A Stabilizing Control Algorithm for Asynchronous Parallel Quadratic Programming via Dual Decomposition

TL;DR

This paper develops a control algorithm that ensures stability and solution uniqueness in asynchronous parallel quadratic programming, effectively reducing synchronization delays in distributed optimization.

Contribution

It introduces a stability-guaranteeing algorithm for asynchronous PQP using switched system analysis, a novel approach in this context.

Findings

The algorithm guarantees asymptotic stability of dual variables.

It ensures the uniqueness of optimal solutions despite asynchrony.

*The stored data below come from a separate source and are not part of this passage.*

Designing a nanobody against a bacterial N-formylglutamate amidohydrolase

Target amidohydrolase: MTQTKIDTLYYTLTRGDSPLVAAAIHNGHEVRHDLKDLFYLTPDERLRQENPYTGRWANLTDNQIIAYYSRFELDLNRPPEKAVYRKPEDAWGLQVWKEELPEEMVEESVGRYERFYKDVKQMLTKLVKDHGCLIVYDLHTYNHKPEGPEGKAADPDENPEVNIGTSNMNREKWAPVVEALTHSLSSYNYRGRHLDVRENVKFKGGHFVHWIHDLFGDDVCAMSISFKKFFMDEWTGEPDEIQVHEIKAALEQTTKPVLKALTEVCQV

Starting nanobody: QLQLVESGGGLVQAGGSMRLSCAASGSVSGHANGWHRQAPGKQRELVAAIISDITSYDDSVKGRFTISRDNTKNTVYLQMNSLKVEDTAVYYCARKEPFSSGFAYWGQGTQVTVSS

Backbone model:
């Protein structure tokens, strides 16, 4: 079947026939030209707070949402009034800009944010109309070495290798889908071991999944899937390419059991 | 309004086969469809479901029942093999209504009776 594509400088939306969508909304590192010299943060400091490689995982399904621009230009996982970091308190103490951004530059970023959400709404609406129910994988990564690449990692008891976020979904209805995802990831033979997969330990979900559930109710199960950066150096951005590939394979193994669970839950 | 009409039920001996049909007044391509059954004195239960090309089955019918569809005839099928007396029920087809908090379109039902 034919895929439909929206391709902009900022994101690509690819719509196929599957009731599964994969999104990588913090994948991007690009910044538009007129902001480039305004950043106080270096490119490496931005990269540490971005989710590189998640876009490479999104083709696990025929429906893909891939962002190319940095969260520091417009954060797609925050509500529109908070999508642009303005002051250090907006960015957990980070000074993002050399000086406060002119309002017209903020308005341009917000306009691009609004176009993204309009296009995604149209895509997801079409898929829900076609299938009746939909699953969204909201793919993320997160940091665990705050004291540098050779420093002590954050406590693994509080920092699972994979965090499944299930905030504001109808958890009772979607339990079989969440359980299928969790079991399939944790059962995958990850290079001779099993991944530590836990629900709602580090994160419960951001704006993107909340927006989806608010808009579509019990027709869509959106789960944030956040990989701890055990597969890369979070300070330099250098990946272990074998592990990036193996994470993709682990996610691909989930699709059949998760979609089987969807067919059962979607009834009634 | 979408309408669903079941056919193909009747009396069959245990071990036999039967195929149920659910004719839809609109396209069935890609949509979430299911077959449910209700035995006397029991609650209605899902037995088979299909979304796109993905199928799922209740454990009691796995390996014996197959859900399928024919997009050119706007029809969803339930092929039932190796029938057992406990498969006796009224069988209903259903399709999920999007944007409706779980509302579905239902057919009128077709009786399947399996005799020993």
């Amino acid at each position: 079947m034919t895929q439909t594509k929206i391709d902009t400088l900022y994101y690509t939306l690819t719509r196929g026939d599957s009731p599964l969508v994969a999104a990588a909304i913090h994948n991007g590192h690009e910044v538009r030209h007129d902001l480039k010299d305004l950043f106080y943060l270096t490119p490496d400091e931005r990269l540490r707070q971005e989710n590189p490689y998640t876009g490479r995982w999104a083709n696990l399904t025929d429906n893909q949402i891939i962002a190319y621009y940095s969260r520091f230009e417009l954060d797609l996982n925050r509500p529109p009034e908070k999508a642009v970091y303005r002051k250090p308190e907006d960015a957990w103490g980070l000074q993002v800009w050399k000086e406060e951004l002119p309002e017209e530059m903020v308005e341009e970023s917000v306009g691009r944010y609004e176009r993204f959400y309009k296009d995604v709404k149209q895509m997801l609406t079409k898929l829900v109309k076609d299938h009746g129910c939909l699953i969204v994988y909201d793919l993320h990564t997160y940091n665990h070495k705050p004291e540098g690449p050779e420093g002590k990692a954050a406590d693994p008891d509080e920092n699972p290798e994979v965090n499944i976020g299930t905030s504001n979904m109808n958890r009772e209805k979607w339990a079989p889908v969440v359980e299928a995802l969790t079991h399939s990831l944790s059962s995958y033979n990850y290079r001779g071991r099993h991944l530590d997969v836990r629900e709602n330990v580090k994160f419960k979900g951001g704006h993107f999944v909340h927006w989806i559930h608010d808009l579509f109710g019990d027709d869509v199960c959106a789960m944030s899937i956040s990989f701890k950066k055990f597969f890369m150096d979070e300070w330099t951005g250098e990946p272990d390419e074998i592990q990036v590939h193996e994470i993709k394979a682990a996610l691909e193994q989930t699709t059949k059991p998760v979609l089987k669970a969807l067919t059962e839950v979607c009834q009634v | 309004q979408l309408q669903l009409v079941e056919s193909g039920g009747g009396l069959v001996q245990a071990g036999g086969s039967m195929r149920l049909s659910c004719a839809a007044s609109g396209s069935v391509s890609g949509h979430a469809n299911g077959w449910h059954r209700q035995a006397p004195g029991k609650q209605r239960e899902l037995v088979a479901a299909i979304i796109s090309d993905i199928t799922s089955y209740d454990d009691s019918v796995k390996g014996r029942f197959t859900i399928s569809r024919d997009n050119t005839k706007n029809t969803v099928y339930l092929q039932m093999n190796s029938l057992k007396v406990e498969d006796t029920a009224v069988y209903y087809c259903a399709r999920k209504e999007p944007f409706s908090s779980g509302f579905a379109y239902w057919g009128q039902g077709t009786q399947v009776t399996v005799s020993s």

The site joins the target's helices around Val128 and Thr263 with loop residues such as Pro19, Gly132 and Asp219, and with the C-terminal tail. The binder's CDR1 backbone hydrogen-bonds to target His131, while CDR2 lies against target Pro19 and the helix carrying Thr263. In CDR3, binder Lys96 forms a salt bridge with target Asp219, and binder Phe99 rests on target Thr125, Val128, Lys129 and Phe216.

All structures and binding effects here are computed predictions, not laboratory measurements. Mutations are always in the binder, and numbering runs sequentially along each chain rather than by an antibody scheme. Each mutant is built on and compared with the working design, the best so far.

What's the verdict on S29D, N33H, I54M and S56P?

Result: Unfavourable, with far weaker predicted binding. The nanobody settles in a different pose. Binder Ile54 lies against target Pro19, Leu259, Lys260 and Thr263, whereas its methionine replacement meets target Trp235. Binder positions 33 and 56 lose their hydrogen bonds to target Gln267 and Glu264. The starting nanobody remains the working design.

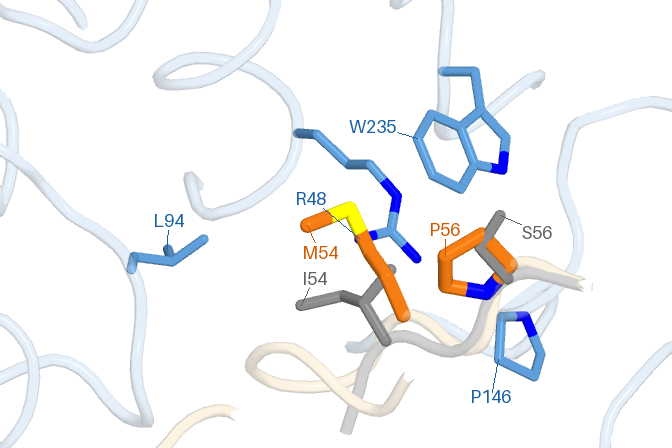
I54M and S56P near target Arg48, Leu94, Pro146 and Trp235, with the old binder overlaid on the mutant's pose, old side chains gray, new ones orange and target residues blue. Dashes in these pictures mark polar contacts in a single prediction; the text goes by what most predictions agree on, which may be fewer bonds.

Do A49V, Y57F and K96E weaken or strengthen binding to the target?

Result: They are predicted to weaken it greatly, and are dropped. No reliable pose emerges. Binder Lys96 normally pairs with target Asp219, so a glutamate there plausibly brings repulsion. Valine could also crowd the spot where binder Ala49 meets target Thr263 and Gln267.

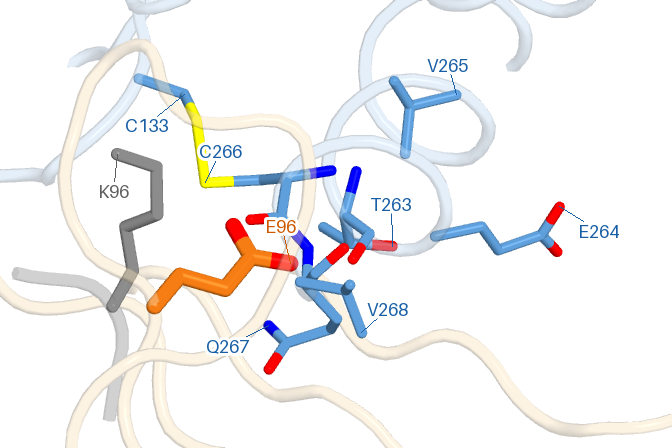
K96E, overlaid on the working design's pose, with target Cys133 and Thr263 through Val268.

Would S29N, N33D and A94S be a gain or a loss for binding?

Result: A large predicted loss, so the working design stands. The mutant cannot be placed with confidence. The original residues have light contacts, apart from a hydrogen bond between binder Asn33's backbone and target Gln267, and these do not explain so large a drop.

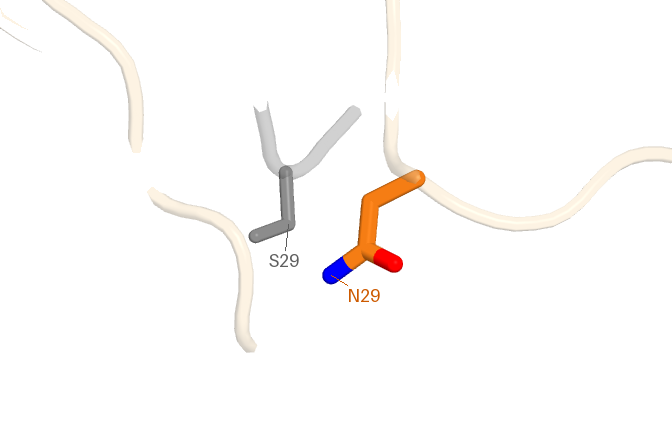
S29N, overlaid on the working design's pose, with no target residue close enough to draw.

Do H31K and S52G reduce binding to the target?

Simulation results validate the effectiveness of the proposed method.

Abstract

This paper proposes a control algorithm for stable implementation of asynchronous parallel quadratic programming (PQP) through dual decomposition technique. In general, distributed and parallel optimization requires synchronization of data at each iteration step due to the interdependency of data. The synchronization latency may incur a large amount of waiting time caused by an idle process during computation. We aim to mitigate this synchronization penalty in PQP problems by implementing asynchronous updates of the dual variable. The price to pay for adopting asynchronous computing algorithms is the unpredictability of the solution, resulting in a tradeoff between speedup and accuracy. In the worst case, the state of interest may become unstable owing to the stochastic behavior of asynchrony. We investigate the stability condition of asynchronous PQP problems by employing the switched system framework. A formal algorithm is provided to ensure the asymptotic stability of dual variables. Further, it is shown that the implementation of the proposed algorithm guarantees the uniqueness of optimal solutions, irrespective of asynchronous behavior. To verify the validity of the proposed methods, simulation results are presented.